Strategy is a dynamic endeavour.  However, as we get caught up in the daily activity of selling our products and services, delivering upon our promises to customers, and managing our organisations, it is easy to lose site of the need to continually evaluate our organisational strategy and the progress we are making.  Inattention will ultimately diminish our return on investment across the pool of strategic decisions we have made.  And, it risks the sustainability of our organisation because an ignored strategy or a strategy that is unclearly defined, poorly executed, or based on unsound principles is a recipe for a failure.

 

The purpose of this paper is to review a few key principles that form the foundation of successful organisational strategy.  Individually, they play a critical role in defining our success.  Collectively, they form a powerful toolkit to aid us in sustaining and growing our business.  The nine principles outlined are based on years of experience leading transformational initiatives and an array of published research from Harvard Business Review and McKinsey Quarterly.  Readers are encouraged to review the referenced materials for further detail and insight.

 

First, let’s start by addressing many popular but unreliable components of organisational strategy.

 

·         Hope – As we know, hope is not a strategy.  Yet, too often, we rely on chance to define our success.

·         Status Quo – Ultimately, status quo thinking leads to deteriorating performance versus our competition. 

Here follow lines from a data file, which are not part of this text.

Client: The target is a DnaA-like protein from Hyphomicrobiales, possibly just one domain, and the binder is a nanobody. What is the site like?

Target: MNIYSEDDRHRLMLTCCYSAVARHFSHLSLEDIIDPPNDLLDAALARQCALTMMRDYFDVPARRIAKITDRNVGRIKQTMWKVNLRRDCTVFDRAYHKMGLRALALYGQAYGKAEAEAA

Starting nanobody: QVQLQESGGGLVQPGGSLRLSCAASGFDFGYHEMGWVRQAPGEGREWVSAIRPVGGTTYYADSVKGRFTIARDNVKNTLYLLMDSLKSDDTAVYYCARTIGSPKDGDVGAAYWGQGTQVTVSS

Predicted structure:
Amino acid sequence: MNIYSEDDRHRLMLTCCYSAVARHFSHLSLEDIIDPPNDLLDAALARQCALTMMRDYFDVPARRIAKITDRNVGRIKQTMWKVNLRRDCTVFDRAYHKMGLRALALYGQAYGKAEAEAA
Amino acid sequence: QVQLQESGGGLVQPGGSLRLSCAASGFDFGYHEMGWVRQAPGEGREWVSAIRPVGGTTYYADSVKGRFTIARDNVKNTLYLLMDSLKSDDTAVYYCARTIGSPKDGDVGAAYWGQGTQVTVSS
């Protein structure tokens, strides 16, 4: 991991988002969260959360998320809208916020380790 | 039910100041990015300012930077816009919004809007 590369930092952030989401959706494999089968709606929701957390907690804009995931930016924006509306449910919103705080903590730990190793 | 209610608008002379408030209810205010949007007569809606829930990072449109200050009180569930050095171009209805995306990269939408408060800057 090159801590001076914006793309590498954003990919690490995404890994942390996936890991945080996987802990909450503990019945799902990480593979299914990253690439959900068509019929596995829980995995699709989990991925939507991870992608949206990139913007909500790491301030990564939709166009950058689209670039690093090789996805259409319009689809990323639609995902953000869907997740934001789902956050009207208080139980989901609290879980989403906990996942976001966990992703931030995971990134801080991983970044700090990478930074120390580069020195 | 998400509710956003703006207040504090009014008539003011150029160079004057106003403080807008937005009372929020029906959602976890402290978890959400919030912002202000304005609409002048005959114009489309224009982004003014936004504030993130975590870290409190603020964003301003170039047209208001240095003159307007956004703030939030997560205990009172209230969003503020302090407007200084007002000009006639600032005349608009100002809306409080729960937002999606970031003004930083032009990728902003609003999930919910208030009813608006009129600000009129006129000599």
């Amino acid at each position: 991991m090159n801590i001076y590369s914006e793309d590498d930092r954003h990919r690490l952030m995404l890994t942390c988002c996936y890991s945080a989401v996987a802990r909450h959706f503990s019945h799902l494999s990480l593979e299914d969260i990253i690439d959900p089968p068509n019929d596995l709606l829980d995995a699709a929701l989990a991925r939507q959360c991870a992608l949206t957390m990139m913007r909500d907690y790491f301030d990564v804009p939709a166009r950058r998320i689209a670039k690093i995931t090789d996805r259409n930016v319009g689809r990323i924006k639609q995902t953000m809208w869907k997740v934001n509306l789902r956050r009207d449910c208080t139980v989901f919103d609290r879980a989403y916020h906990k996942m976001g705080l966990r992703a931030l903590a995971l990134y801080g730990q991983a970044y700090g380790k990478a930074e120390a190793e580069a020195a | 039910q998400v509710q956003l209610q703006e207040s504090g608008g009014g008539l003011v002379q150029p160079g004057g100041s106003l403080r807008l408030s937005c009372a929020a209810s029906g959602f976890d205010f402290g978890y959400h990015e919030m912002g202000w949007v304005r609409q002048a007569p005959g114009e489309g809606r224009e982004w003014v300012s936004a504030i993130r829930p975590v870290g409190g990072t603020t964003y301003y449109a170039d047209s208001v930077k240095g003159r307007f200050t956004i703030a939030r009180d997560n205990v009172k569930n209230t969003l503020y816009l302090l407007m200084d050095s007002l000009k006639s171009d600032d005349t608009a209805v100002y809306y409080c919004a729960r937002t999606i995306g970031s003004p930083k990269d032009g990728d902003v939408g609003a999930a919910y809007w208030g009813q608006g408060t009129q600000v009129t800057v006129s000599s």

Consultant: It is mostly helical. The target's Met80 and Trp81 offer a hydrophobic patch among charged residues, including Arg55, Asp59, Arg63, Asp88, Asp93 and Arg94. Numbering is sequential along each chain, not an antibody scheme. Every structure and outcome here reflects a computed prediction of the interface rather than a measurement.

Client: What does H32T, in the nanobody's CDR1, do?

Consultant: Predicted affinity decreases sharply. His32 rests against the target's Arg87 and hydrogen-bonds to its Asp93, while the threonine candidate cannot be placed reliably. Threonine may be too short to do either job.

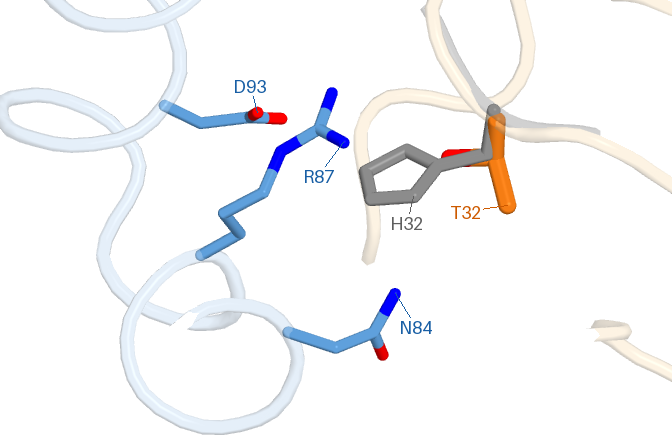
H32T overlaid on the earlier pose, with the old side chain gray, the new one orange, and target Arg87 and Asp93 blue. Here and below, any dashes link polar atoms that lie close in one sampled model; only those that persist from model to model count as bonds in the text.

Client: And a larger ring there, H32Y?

·         Matching our Competitors – To play in the game you need “me too” capabilities, but winners don’t follow the herd.  To win the game or to develop your own game you need to be distinctive.

·         Implementing Best Practices – Operational excellence is important, but efficient, effective processes are not enough to drive growth at a rate needed to beat the competition.

·         Following the Latest Craze – Even for first entrants, advantages are lost when not scalable, bundled with complementary services, or aided by a structural market barrier to competition.

·         All or Nothing – Whether bold or desperate, this approach is highly risky and not sustainable.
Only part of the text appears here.